Probabilistic Rainfall Downscaling: Joint Generalized Neural Models with Censored Spatial Gaussian Copula

TL;DR

This paper presents a novel probabilistic rainfall forecasting method that combines neural network-based marginal models with a censored Gaussian copula to capture spatial dependence, outperforming existing approaches on UK data.

Contribution

It introduces a joint neural model for marginal rainfall distributions and a censored Gaussian copula for spatial dependence, enabling accurate probabilistic forecasts.

Findings

Outperforms existing rainfall forecasting methods on UK data.

Effectively models spatial and temporal dependence in rainfall data.

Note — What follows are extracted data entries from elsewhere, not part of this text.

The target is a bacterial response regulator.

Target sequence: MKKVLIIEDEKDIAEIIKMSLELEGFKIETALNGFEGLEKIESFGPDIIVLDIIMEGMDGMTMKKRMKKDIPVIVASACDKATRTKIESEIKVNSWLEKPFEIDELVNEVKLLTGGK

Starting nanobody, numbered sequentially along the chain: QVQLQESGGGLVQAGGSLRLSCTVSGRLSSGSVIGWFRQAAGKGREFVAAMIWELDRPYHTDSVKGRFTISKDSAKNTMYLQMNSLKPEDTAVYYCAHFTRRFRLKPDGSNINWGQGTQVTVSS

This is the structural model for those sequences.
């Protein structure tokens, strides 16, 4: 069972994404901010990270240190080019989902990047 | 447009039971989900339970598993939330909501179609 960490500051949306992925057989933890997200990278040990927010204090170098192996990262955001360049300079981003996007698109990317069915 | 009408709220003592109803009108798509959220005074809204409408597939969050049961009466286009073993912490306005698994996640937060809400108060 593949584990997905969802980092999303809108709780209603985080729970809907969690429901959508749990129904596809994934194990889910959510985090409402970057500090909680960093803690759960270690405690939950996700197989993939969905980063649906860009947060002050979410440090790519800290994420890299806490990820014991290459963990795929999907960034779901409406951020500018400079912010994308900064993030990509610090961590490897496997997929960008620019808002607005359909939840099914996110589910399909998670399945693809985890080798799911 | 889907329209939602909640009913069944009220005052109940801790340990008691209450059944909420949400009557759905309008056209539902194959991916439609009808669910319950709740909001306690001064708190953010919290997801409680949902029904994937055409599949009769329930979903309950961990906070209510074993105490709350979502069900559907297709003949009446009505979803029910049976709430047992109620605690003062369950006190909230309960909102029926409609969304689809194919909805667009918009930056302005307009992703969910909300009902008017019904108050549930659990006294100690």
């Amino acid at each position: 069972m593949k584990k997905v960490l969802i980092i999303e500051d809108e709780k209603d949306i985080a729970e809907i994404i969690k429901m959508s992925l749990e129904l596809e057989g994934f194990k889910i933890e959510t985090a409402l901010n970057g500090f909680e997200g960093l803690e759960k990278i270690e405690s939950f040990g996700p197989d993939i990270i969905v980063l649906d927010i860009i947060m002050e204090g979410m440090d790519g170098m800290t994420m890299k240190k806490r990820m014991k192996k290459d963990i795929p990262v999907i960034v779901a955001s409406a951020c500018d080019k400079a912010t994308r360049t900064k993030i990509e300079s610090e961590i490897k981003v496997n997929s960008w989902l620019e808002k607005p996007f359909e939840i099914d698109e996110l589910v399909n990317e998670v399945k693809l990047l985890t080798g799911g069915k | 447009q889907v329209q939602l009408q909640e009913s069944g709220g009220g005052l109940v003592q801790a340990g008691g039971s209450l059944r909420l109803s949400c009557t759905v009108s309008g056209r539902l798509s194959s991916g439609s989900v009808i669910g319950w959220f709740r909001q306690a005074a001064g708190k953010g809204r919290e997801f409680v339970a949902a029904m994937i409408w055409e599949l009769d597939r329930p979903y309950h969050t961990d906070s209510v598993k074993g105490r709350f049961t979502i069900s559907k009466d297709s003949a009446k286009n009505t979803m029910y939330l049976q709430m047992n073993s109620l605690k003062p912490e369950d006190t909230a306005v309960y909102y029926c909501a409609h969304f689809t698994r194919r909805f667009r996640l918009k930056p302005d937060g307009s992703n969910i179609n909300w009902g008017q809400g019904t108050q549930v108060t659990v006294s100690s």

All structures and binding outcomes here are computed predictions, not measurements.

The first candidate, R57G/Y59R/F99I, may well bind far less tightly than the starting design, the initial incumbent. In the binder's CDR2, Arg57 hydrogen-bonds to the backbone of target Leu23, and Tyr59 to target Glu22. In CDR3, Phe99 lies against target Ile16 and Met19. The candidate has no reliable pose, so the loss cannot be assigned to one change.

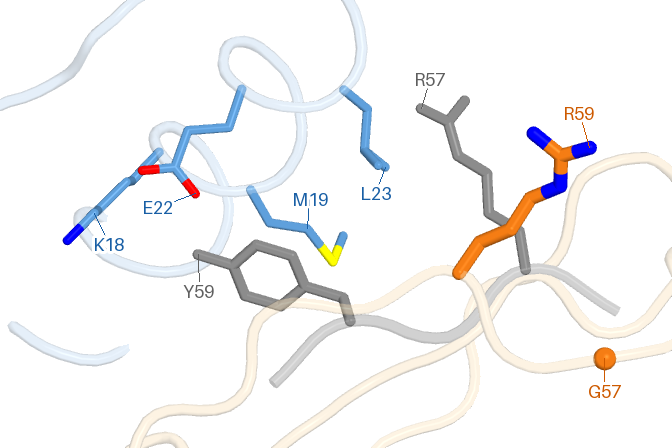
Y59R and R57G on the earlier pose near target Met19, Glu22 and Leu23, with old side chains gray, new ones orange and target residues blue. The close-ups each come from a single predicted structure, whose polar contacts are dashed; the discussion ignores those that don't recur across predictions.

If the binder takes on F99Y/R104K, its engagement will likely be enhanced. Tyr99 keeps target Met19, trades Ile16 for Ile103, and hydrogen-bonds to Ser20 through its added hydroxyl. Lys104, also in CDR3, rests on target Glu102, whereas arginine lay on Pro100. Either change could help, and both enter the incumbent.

Generates reliable short to long-term probabilistic forecasts.

Abstract

This work introduces a novel approach for generating conditional probabilistic rainfall forecasts with temporal and spatial dependence. A two-step procedure is employed. Firstly, marginal location-specific distributions are jointly modelled. Secondly, a spatial dependency structure is learned to ensure spatial coherence among these distributions. To learn marginal distributions over rainfall values, we introduce joint generalised neural models which expand generalised linear models with a deep neural network to parameterise a distribution over the outcome space. To understand the spatial dependency structure of the data, a censored latent Gaussian copula model is presented and trained via scoring rules. Leveraging the underlying spatial structure, we construct a distance matrix between locations, transformed into a covariance matrix by a Gaussian Process Kernel depending on a small set of parameters. To estimate these parameters, we propose a general framework for the estimation of Gaussian copulas employing scoring rules as a measure of divergence between distributions. Uniting our two contributions, namely the joint generalised neural model and the censored latent Gaussian copulas into a single model, our probabilistic approach generates forecasts on short to long-term durations, suitable for locations outside the training set. We demonstrate its efficacy using a large UK rainfall data set, outperforming existing methods.